Both Raghupathi and Carmichael point out that the team used clear and simple methods, as is appropriate for a proof-of-concept study, but that many aspects of the work, including the type of brain lesion, aren’t relevant to the kinds of injuries seen in humans.
Most of the team’s observations were made over a period of hours, Carmichael says, while the effects of brain injury emerge in people over weeks and months, “so there’s a temporal element that they haven’t even approached.” It’s also unclear how hormones might carry information about brain injury. They could perhaps trigger changes in synaptic strength or in the structural organization of neurons controlling motor responses, Carmichael says, but “it’s hard to know exactly what the actual cellular mechanism is.”
Bakalkin agrees that there’s more to be done to investigate the mechanisms underlying the effects his group reported.

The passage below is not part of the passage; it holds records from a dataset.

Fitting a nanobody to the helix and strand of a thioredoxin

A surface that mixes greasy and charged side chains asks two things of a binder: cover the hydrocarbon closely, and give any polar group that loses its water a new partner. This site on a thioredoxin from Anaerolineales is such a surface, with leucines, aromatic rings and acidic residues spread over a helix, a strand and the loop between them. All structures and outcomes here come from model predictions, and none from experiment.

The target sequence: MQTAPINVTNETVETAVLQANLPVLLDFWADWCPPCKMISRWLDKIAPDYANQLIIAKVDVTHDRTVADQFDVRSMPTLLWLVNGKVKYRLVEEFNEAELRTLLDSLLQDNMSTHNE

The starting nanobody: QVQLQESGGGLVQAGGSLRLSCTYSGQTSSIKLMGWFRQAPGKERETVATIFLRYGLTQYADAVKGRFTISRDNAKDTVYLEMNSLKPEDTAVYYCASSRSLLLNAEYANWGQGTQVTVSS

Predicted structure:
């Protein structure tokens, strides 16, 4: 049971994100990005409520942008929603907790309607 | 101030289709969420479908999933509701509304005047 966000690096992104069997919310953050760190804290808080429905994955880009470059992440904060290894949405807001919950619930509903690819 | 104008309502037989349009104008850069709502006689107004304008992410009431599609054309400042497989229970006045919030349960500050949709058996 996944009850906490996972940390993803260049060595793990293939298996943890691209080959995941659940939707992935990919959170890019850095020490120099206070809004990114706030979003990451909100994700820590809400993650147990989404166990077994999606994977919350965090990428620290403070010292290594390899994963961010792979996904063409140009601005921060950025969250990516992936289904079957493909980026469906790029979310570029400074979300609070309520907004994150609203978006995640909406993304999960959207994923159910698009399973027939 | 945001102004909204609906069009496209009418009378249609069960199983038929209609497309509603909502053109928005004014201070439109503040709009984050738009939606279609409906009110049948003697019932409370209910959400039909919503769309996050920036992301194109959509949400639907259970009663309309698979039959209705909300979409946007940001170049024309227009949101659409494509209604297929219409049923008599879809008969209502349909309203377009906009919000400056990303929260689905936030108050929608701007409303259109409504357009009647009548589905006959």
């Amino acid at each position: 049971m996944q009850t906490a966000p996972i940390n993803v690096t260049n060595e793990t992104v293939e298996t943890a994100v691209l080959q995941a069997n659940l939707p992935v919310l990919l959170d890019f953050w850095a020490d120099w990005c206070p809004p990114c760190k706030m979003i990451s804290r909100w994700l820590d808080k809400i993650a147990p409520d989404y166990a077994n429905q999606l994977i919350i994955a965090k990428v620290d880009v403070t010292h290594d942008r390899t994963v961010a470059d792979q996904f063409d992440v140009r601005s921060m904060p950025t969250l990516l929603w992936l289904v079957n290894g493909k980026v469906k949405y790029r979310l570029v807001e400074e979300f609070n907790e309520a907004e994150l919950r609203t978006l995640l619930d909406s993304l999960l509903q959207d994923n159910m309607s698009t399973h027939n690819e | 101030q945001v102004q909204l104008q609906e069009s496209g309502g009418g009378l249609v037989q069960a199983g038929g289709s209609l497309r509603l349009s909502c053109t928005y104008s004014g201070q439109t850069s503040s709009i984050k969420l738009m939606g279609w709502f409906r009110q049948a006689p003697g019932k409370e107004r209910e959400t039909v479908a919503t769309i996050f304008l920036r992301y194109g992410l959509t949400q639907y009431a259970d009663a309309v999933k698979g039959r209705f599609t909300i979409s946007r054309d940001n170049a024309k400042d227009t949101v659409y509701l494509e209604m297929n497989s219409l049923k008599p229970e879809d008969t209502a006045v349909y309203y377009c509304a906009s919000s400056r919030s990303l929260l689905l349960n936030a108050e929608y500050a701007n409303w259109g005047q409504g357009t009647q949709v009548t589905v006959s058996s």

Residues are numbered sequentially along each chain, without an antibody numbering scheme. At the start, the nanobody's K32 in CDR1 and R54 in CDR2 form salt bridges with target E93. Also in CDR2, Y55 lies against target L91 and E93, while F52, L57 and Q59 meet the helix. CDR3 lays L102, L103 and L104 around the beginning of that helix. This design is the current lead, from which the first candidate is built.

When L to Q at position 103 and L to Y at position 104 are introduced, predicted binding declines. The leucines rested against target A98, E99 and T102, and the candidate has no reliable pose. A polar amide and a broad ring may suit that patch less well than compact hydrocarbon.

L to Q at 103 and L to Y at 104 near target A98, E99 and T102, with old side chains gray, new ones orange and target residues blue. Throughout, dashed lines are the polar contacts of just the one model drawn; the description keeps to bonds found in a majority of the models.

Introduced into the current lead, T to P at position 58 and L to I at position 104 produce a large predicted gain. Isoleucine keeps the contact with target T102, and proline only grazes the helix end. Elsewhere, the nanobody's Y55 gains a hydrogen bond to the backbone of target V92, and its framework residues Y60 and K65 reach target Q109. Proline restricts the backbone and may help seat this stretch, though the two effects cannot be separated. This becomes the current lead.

In addition to identifying specific hormones released following brain injury, the researchers want to work out how those hormones encode information about the side of the brain, and how that could translate into side-specific effects on limbs. The team has also been running experiments to make extra sure they haven’t missed any other neural pathways that could bypass the spinal cord cut.
In the meantime, the study’s a useful reminder for researchers using animal models that left and right aren’t necessarily equivalent, Raghupathi says. “When people do unilateral brain injuries, some people do the left side, some people do the right side,” he says. “There’s always been this idea that for a rat, it really doesn’t matter.”